[FOM] Fwd: invitation to comment

Hendrik Boom hendrik at topoi.pooq.com
Tue May 24 15:26:56 EDT 2011


On Tue, May 24, 2011 at 12:41:26AM +0200, Jeffrey Sarnat wrote:
> >
> As a computer scientist, I found Cantor normal form for epsilon_0 to be easy
> to understand once I realized that exponentiation at base omega is exactly
> the multiset ordering from term rewriting theory. If we choose to implement
> multisets as lists sorted in descending order, then this becomes even more
> straightforward: the empty list is smaller than all non-empty lists, and
> non-empty lists are ordered lexicographically by their heads followed by
> their tails. Moreover, ordinal addition and multiplication are easy to
> explain in terms of their type-theoretic analogs, which makes it easy to
> visualize how data structures built up from these three primitives would be
> ordered, and why the resulting ordering should be well founded (although
> multiplication is technically unnecessary, it is pedagogically helpful to
> consider).
> 
> My experiences with introducing other computer scientists to the dark art of
> ordinal analysis have led me to believe that this approach works well: I can
> usually get people to count at least as high as Gamma_0 in about an hours
> worth of hand-waiving along these lines.

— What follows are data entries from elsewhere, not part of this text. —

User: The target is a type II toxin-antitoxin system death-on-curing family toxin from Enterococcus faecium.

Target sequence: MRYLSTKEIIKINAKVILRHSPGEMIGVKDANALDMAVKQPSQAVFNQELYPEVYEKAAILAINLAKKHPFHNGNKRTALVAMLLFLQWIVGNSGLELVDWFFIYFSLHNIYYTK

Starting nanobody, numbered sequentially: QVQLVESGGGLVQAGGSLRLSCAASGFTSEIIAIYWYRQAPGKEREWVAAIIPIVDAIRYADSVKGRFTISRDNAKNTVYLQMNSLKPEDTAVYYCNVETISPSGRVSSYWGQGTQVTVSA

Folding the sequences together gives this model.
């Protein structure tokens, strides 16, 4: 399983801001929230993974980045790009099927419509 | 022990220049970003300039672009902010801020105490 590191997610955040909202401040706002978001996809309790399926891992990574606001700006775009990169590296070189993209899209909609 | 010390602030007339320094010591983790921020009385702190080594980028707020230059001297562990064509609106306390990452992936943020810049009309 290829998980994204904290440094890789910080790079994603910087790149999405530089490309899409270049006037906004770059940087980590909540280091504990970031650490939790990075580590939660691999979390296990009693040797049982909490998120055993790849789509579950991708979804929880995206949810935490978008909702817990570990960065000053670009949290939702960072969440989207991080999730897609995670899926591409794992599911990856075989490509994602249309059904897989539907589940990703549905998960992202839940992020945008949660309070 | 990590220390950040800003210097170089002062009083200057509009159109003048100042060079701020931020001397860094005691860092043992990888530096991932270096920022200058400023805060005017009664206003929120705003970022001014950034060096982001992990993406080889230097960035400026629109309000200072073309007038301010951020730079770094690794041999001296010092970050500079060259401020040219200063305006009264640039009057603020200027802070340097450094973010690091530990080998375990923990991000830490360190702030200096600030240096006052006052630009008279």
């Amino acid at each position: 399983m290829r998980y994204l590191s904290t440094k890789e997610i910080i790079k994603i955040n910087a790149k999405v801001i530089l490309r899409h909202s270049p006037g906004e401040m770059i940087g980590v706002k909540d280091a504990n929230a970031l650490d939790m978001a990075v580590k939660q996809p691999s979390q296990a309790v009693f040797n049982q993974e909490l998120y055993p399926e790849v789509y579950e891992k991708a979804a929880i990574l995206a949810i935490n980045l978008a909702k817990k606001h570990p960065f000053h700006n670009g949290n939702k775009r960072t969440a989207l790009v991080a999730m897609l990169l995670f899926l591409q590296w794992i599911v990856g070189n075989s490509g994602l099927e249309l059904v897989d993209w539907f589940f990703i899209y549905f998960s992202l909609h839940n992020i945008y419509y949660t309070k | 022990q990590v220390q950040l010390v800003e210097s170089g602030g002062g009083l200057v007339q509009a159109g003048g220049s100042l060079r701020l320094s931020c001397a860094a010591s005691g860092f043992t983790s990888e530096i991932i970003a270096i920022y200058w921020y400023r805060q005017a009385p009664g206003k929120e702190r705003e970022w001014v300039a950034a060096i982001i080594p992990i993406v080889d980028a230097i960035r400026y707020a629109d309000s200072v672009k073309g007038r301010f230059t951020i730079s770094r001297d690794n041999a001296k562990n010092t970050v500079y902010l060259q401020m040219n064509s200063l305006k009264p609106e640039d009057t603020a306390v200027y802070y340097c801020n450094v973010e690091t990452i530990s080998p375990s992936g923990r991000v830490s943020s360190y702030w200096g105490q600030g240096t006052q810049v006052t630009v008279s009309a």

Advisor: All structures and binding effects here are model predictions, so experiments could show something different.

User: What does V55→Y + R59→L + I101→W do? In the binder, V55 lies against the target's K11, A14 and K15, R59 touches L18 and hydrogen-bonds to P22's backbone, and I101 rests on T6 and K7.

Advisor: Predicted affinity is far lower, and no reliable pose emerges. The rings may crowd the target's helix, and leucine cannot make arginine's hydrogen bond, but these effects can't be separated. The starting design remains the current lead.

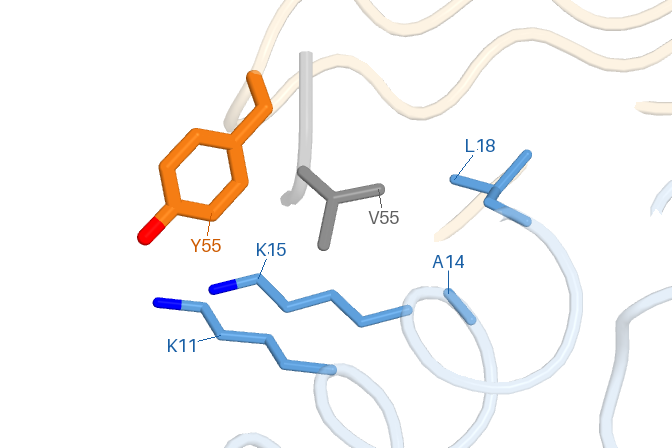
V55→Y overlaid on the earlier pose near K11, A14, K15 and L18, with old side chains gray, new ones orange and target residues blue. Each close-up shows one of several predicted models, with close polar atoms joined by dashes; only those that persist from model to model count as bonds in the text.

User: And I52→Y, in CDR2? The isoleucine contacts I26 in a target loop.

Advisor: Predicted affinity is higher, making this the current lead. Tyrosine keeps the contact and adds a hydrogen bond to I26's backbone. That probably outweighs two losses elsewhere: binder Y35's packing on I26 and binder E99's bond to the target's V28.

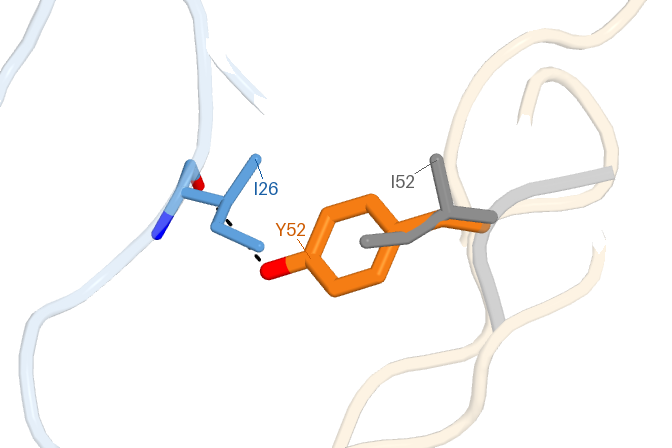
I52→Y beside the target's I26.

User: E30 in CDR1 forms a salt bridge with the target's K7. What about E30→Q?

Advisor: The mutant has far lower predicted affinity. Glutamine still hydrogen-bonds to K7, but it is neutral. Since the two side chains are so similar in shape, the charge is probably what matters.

For those who are interested, a
> (slightly) more detailed account of this approach can be found in Section
> 3.1 of my dissertation.
> 
>         Jeff Sarnat
>         http://www.pps.jussieu.fr/~sarnat/

I found that ordinal exponentiation and the resulting polynomials was 
useful in proving termination when committing the program transformation 
that uses a stack to implement recursion.